Jim had been unable to talk to his roommate for about a year, and he had—it was a—had a classic case of paranoia. He was even hearing footsteps behind him as he walked down the street and things like that, and he’d turn around to see who was following him. And as he was prayed with, in fact, that whole thing was lifted, and he jumped up and—he got up and he went across the room, and told Jerry—asked Jerry to forgive him. And then, Jerry did forgive him, and there’s [sic] many tears of reconciliation. And that friendship has been restored. And Jim and Jerry, as well as Steve Clark and Ralph Martin, are the four original members of the Word of God community in Ann Arbor.
Most of our troubles in the beginning, I think, had to do with learning how to yield to the gifts of the Spirit: how to protect, to some degree, the freshness of the Spirit. And not trying to—when we were baptized in the Spirit, to immediately explain what had taken place in terms of what had—what we had known before. To simply kind of explain away the baptism in the Spirit in categories that were familiar to us from the past. We needed, in fact, to be really radically open to the Lord, and yielding to him.
We had a very difficult time explaining the baptism in the Spirit to everybody. And we would call on similar things from early church history, or from the lives of the saints, or something. When we were trying to explain to people what the baptism in the Spirit is, we’d say—like, I used to say, “Well, it’s just like what happened to St. Teresa of Avila, at what’s called her second conversion.” Or, somebody else would explain it as “what Saint Martin of Tours was involved with,” you know. And we were passing books like that around: Lallemand’s Life of Saint Martin de Tours [sic].2
And we really had not worked up much of an explanation, as we would refer to the history, that this sort of thing had happened before: “If you think we’re crazy, you should read about Saint Francis Assisi.” [Laughter.] You know [Paul laughs], that sort of thing.
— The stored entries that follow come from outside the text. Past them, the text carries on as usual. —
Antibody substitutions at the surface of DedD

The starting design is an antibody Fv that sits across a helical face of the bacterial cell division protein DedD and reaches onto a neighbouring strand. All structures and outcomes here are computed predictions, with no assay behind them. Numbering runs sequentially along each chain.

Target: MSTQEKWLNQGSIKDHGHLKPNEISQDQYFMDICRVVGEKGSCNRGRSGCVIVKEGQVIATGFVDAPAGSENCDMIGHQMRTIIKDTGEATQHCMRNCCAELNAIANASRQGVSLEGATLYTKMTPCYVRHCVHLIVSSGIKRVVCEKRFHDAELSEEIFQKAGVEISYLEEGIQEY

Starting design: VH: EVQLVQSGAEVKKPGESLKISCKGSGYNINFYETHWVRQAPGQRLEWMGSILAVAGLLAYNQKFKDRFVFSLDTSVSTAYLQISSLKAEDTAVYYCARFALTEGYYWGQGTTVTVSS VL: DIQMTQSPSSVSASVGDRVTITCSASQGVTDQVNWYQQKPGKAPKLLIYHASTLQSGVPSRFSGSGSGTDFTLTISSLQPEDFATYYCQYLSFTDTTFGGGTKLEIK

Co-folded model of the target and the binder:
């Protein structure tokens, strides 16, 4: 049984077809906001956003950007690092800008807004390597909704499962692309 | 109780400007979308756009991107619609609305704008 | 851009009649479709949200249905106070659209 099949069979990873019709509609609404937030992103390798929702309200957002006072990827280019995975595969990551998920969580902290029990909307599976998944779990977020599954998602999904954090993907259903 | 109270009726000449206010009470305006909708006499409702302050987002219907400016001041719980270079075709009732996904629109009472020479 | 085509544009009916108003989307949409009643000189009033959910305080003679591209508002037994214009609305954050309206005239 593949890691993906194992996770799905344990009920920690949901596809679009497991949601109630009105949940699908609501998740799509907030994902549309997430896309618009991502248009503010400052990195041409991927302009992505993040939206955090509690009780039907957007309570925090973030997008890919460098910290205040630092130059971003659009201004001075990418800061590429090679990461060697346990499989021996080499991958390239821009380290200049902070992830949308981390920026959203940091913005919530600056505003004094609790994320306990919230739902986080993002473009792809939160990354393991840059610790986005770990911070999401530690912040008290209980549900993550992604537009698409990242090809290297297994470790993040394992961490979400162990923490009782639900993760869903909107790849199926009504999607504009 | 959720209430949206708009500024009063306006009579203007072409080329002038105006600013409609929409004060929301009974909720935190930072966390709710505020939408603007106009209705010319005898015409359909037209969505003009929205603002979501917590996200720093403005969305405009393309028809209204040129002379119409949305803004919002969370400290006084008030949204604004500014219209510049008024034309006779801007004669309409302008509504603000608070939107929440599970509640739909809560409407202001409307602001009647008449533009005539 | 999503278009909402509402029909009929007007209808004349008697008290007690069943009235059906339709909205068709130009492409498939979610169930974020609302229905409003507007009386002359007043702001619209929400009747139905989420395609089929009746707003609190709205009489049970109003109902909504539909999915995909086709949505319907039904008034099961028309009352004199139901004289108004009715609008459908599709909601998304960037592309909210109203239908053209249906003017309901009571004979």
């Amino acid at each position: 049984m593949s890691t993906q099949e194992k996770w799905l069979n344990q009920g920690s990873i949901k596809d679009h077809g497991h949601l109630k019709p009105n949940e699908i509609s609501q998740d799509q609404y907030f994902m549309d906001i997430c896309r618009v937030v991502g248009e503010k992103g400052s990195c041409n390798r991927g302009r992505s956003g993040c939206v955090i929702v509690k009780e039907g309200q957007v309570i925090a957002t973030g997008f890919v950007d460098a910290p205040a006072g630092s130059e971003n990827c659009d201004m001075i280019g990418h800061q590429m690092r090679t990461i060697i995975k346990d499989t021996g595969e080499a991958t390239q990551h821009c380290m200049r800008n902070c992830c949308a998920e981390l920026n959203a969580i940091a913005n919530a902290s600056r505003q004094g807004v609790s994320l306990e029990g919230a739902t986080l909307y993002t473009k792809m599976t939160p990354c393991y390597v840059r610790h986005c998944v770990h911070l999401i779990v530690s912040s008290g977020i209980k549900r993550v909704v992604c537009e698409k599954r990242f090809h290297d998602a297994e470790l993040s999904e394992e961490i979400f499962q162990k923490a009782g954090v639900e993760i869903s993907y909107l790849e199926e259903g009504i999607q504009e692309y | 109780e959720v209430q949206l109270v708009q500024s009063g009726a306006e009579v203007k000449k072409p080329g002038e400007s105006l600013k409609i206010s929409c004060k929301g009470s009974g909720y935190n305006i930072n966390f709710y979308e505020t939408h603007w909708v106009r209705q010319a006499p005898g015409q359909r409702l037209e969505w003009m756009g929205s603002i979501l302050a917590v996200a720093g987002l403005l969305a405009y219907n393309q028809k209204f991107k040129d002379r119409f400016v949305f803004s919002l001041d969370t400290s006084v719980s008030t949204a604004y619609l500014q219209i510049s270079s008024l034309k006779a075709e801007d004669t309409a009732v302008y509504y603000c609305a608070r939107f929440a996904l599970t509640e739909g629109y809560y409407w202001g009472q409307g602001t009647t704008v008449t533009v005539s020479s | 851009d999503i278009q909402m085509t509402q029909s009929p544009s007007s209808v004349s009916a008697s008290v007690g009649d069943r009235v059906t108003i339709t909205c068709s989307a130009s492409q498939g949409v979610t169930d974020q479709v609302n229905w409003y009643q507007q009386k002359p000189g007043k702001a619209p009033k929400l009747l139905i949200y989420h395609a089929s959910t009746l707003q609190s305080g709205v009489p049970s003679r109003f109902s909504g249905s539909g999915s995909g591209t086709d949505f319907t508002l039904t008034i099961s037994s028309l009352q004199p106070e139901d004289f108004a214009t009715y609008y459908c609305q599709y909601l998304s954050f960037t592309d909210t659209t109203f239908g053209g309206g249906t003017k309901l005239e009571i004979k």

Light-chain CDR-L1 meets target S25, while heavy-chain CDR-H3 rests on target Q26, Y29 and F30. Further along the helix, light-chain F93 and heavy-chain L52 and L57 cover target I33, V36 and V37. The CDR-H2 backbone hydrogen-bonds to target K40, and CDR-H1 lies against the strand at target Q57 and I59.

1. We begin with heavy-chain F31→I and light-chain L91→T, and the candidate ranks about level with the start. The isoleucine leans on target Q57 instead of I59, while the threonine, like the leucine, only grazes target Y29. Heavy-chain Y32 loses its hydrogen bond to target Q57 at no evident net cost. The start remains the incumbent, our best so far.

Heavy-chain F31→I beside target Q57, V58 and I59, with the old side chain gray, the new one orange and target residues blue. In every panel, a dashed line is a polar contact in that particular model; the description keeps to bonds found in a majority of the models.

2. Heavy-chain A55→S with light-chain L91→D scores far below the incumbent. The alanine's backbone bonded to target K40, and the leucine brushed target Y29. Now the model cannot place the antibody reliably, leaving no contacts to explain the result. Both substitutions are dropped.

But we were always praying with people right off the bat, you know. If somebody walked in, and said they wanted the baptism in the Spirit, we’d say, “Well, kneel down, brother.” [Paul laughs.] And we tried to lead them in that. We’d give them a little bit of an explanation, but it—in the beginning we had only about an hour’s explanation. And then after a while, we began to catch on that it would take—that we might as well take our time, and talk to people—maybe an hour and a half [Paul and all laugh], you know, and—or three times; maybe they should come three times.
And each time they would come they would have somebody different who would take them in discussion, you know, and explain to them their personal experience. And there was not much development of any ideas there. We hadn’t worked out a great deal of understanding.
But as things continued, we did grow in understanding, and we worked up several approaches to covering different kinds of ideas that needed to be covered in order for people not simply to receive the baptism in the Spirit—because it still seems to be the case that people can be baptized in the Spirit at the drop of a hat—but in order to have people. . . . I mean, they can receive the gift of tongues and be open to the Spirit. But they won’t know any more about what to do about this than we did, in the beginning—unless they have adequate explanation about how to proceed, and how to yield to God, and how to recognize his guidance. How to turn their lives over entirely to the Lord.
Now, after a long time of various kinds of things like “Days of Renewal,” where we were gathering people from around the whole area; anybody who would want to come from however far away to a monthly day of renewal was welcome. We’d have a talk, a central talk on the day of renewal, and a lot of sharing around there in small-group discussions. And sometimes we’d have workshops that would take on certain things like prophecy or tongues, to explain them. And we’d have a lot of—usually we have some kind of a liturgy together.
Also, on those—around those days of renewal, we found that it was a good idea to have the day ahead of it—on Saturday—a Leaders’ Day, so that the leaders of the different prayer groups around the area would come first, and there would be a talk or two for them. And slowly we began to work up a lot of things put together that were helpful in the area of forming prayer groups and leading them adequately. And being more and more open to the Spirit.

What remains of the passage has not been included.